What the task asks: Where in the entries below does "minibinder" appear? Copy every line that has it.

Data for analysis:
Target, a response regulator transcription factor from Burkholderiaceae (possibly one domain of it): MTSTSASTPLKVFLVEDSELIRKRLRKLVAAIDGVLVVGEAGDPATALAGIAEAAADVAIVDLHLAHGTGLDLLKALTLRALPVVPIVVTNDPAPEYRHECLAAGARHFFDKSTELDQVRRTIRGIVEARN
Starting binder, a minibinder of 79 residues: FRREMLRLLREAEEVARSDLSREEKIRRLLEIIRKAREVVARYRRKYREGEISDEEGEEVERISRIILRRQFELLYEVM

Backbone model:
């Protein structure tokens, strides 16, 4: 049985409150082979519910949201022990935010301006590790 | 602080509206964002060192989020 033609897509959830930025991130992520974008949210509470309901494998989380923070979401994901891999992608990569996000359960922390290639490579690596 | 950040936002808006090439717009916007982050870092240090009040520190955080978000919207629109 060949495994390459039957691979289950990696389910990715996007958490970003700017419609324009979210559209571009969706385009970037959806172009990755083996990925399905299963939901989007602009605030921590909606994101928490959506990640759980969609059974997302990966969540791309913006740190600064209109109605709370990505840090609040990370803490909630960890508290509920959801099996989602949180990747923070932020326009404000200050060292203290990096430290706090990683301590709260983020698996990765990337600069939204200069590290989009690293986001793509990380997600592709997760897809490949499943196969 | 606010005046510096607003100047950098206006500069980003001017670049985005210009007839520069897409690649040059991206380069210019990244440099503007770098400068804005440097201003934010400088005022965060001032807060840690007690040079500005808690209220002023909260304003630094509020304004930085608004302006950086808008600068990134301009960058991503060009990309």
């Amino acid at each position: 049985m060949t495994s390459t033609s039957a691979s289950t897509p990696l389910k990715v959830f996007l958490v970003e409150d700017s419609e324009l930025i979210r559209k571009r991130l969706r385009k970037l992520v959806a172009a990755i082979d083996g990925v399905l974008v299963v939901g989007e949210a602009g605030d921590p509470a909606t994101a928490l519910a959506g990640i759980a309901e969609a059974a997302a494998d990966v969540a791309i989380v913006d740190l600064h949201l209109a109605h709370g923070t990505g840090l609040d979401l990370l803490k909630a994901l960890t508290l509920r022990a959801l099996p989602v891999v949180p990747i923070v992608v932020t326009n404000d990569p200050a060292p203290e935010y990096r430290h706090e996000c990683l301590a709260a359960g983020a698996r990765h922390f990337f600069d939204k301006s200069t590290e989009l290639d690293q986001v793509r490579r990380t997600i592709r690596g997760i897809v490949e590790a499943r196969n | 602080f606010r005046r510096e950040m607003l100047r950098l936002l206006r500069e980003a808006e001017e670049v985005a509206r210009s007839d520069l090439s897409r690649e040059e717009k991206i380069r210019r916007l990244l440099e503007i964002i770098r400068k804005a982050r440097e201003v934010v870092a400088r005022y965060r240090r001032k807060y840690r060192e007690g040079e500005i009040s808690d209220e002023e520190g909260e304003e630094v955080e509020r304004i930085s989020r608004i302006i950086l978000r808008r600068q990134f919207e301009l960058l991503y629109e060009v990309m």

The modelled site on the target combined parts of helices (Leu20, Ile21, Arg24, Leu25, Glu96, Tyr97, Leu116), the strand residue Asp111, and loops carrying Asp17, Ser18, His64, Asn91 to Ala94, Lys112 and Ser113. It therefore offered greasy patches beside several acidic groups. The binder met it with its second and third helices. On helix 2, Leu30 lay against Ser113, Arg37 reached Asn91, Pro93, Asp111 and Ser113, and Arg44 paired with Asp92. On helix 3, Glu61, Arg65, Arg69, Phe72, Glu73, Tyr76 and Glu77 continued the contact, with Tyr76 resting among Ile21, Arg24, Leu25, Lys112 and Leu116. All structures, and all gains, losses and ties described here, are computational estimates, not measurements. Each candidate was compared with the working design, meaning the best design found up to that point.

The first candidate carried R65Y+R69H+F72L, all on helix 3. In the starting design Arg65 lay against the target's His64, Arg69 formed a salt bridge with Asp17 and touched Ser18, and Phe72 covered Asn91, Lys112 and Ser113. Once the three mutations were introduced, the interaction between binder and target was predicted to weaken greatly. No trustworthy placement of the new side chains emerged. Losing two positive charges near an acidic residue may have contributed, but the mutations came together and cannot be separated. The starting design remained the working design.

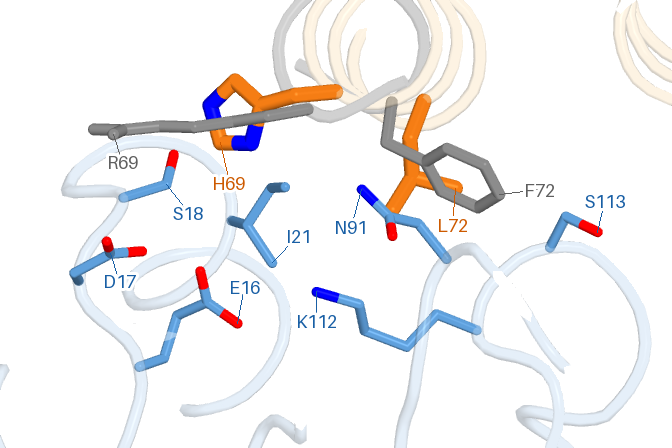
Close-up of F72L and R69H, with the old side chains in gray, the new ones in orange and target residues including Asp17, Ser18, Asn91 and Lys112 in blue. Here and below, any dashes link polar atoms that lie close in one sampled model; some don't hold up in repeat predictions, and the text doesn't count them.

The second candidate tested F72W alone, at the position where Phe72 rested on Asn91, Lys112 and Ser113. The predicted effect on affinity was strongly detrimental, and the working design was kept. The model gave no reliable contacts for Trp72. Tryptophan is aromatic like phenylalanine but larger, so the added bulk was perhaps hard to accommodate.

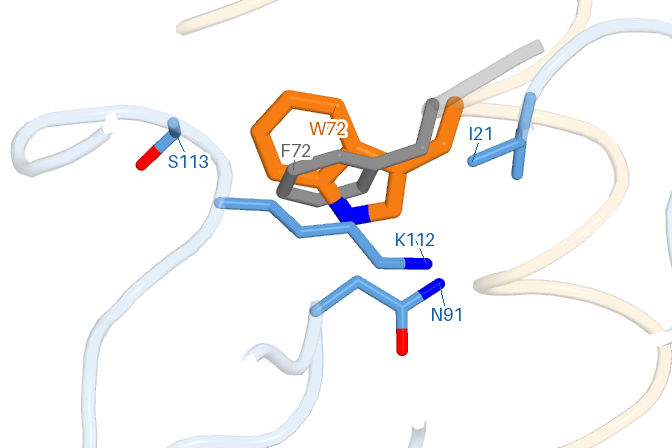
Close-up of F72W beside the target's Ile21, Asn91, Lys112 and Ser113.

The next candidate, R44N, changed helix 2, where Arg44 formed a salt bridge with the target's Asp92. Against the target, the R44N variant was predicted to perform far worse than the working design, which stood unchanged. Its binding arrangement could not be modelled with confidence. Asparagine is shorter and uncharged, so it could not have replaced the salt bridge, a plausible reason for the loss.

--

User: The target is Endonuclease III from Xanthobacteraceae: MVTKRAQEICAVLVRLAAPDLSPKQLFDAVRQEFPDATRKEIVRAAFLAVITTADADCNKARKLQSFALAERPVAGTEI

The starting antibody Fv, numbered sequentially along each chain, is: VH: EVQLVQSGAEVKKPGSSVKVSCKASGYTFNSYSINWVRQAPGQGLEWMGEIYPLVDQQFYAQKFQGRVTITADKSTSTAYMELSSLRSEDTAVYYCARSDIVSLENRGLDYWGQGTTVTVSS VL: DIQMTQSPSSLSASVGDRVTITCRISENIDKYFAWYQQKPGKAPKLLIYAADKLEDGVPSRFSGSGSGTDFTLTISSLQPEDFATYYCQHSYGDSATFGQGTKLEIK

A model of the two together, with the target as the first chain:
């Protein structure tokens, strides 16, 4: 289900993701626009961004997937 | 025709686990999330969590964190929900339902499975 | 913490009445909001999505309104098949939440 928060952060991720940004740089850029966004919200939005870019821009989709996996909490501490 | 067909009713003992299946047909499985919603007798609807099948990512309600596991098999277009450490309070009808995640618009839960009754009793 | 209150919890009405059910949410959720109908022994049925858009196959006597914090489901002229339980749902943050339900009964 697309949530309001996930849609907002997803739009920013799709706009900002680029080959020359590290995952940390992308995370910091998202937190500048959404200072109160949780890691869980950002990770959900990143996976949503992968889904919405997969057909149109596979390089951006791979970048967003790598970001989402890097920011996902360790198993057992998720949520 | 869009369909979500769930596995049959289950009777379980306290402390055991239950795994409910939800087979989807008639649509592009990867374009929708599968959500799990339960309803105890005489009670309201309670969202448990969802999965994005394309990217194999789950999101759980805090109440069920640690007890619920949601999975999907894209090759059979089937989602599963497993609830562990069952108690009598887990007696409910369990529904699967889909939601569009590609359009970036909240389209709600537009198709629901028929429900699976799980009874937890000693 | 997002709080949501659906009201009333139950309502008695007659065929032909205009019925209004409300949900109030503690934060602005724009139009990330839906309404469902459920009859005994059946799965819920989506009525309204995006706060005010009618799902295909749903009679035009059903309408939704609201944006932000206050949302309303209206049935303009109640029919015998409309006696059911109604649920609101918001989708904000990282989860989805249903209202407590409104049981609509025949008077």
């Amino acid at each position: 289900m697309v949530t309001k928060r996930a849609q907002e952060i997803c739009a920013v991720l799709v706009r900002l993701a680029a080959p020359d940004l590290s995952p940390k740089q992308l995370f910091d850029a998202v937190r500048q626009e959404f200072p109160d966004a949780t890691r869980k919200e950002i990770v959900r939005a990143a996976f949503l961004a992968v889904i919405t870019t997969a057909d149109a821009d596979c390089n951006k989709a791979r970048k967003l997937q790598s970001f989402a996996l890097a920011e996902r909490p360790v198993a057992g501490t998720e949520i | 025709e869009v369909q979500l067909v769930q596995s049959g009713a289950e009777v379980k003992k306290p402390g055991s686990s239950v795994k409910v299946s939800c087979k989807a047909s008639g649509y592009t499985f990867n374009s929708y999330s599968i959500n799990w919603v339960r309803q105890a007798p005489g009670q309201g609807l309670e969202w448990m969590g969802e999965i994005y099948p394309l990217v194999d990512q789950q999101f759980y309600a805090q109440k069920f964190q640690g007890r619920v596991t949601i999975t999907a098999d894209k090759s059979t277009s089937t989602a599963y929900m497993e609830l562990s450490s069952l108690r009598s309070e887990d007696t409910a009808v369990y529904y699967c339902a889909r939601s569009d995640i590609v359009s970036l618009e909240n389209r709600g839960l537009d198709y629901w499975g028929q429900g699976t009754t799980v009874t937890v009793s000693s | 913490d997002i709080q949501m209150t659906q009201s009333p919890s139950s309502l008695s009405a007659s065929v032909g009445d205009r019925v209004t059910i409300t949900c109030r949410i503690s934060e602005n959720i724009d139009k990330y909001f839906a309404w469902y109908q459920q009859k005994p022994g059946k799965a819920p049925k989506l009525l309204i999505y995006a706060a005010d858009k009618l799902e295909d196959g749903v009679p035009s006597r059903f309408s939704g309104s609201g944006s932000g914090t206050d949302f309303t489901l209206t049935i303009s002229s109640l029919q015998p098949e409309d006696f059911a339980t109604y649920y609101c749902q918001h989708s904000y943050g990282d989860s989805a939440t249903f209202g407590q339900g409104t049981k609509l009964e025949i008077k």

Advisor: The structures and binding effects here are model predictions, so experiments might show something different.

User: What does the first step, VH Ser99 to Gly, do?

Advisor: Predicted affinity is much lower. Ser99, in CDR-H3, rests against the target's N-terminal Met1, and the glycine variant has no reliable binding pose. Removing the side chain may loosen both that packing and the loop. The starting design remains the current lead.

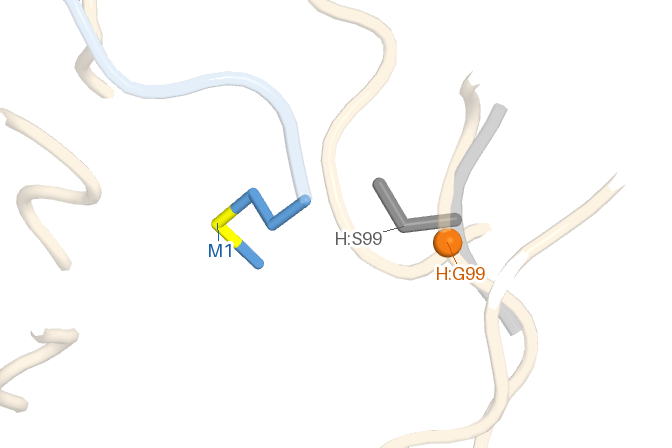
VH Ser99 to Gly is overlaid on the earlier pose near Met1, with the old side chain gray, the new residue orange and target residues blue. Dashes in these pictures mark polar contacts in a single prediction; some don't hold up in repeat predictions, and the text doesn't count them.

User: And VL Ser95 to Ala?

---

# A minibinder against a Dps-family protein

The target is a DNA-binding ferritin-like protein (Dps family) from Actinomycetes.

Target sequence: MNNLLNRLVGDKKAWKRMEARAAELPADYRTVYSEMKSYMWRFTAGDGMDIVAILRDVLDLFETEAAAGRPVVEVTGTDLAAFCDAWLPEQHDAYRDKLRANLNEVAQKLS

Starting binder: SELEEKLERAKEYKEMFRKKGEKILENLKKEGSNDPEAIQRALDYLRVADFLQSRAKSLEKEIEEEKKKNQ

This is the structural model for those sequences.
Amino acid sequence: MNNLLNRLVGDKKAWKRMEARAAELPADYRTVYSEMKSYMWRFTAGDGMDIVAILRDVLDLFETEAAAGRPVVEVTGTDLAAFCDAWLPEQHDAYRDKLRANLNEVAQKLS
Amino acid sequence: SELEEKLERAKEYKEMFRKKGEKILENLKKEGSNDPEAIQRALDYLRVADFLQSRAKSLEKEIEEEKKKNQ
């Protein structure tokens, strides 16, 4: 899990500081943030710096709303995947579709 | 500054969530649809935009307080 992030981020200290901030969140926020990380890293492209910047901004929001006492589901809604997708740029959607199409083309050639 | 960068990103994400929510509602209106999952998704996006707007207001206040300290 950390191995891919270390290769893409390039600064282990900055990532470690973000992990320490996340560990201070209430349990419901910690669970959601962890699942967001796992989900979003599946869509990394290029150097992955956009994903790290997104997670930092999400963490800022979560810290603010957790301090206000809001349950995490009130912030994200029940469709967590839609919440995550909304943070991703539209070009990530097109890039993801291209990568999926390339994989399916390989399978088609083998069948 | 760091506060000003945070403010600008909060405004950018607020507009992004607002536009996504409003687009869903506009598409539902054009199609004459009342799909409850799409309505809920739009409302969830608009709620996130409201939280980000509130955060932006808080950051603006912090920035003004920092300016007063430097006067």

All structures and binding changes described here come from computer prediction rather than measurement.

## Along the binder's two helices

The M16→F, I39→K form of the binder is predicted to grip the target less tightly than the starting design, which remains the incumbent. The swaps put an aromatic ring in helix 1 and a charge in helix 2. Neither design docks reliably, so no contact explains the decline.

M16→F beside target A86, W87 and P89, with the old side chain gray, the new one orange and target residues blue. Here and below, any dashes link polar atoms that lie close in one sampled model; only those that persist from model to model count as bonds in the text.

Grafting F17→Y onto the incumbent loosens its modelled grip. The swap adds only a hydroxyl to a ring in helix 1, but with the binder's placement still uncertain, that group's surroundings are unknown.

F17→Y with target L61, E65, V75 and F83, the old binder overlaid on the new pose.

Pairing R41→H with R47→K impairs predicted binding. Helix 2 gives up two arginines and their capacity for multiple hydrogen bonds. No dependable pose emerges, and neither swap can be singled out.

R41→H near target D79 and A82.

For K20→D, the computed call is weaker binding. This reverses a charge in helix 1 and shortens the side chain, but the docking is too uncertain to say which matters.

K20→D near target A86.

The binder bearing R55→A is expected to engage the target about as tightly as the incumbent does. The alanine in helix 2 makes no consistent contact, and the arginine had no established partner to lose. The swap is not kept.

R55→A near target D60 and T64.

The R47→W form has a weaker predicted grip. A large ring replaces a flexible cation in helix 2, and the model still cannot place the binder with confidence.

Solution below:
Starting binder, a minibinder of 79 residues: FRREMLRLLREAEEVARSDLSREEKIRRLLEIIRKAREVVARYRRKYREGEISDEEGEEVERISRIILRRQFELLYEVM
# A minibinder against a Dps-family protein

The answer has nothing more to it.